CEMB has the following research groups:

1. Applied and Functional Genomics
2. Bioinformatics
3. Congenital Mental Retardation
4. Crop Breeding and GMO Detection Group
5. Development of Recombinant Biopharmaceuticals
6. Forensic Research Lab
7. Forensic Services Lab
8. Hearing Impairment
9. Medical Genetics Group
10. Molecular Medicine
11. Molecular Virology and Molecular diagnostics
12. Plant Biosafety,
13. Plant Genomics,
14. Plant Transformation
15. Seed Biotechnology
16. Stem Cell Research
17. Vision Impairment

==Achievements==
CEMB researchers have made a great contribution to Molecular Biology. Recently, CEMB has made Bt transgenic rice, Bt transgenic cotton and virus-free gladiolus, potato and tomato. Several kits are made for the PCR-based diagnosis of HCV and HBV . A total of 11 new deafness loci, 3 vision impairment loci and 17 new genes are discovered here. All these results have been published in the form of research papers in more than 100 international journals of high reputation including Nature, American Journal of Human Genetics, European Journal of Human Genetics, Molecular Vision, Virology Journal, Infectious Diseases, PLoS, Differentiation, Forensic Science International and International Journal of Legal Medicine. Besides, CEMB holds the rights to 7 patents for inventions made by its scientists. In recognition of these achievements, Islamic Development Bank conferred it with Science and Technology Prize in 2008.

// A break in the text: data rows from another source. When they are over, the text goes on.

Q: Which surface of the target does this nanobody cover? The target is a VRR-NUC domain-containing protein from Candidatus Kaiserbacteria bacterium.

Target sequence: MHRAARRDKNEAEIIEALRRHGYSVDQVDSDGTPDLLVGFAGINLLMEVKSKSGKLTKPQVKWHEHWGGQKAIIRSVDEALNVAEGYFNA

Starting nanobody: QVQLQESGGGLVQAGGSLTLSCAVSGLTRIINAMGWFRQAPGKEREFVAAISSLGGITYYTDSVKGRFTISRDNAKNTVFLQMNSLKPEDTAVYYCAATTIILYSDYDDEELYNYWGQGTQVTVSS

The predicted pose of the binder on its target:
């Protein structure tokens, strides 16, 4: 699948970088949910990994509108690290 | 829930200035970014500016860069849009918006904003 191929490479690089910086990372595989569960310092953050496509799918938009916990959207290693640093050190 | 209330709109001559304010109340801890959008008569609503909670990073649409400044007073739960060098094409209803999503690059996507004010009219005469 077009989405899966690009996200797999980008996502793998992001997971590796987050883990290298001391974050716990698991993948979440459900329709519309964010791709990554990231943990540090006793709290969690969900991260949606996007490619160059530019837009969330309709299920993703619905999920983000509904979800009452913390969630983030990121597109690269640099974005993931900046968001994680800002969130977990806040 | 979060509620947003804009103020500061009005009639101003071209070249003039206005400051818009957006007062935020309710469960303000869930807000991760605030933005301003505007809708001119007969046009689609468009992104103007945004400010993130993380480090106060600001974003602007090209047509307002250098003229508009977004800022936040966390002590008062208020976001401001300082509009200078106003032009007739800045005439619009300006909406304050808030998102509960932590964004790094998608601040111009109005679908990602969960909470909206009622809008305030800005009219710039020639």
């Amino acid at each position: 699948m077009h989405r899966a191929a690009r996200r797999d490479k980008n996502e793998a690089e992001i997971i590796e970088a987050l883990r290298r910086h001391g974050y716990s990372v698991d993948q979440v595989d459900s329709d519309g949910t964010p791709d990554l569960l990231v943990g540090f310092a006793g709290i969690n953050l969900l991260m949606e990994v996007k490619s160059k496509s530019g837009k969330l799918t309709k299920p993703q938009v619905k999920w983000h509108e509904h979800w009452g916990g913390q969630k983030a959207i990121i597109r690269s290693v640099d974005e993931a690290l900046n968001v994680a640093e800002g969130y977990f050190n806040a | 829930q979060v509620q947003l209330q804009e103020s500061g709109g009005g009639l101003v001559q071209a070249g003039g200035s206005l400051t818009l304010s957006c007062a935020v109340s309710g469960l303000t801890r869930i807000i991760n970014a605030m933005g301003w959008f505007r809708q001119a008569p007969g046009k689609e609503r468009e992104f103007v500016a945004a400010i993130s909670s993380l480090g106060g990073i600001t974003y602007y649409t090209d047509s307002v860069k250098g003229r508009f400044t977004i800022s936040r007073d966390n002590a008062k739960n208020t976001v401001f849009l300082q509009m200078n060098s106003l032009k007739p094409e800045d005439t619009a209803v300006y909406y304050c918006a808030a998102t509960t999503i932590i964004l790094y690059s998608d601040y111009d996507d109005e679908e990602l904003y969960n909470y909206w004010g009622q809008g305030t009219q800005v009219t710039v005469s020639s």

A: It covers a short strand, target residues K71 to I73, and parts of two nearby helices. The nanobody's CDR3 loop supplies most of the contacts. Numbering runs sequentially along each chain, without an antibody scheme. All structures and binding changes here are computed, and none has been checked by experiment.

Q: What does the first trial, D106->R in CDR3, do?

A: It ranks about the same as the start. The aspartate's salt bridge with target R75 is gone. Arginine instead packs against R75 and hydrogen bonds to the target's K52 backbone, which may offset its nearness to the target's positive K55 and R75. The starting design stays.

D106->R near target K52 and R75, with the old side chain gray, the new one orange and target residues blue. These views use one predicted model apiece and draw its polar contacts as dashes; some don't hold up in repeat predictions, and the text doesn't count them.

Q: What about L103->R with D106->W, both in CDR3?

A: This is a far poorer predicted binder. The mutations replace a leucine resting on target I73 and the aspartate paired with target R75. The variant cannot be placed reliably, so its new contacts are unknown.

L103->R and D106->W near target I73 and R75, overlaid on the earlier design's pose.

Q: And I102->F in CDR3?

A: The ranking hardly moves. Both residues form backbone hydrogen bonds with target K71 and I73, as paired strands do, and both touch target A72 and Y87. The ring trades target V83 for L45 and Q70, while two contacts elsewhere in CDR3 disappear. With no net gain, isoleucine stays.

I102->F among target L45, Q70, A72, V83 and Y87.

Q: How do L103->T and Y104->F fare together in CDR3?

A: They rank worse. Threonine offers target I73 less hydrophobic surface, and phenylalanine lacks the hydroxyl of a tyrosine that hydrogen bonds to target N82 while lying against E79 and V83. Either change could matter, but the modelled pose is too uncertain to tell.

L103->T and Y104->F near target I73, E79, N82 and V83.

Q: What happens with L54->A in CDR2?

==International collaborations==
As research in general and molecular biology in particular is an expensive business to do, CEMB often has collaborations with many national and international research institutes. These include National Institute of Health (NIH) USA, University of Cincinnati, University of Washington, University of Arizona, Johns-Hopkins University, Brigham Young University and US Department of Agriculture.

==Local collaborations==
CEMB also has linkages with local institutes like Quaid-e-Azam University Islamabad, University of Veterinary and Animal Sciences Lahore, University of Lahore, Lahore College for Women University, Forman Christian University Lahore, Comsats Islamabad, Abdul Wali Khan University Mardan, Bahauddin Zakariya University Multan, Government College University Lahore, Government College University Faisalabad, Baluchistan University of Information Technology, Engineering and Management Sciences, Quetta, Sheikh Zayed Hospital Lahore, University of Health Sciences Lahore, Jinnah Hospital Lahore, King Edwards Medical University Lahore and Allama Iqbal Medical College Lahore.

==CEMB and CAMB==

CEMB is under the administrative control of the Ministry of Education (MOE) and CAMB is under the administrative control of the Ministry of Science and Technology (MOST). Although, both are independent and autonomous, CEMB is the academic and basic research wing while CAMB is the applied and commercial production wing.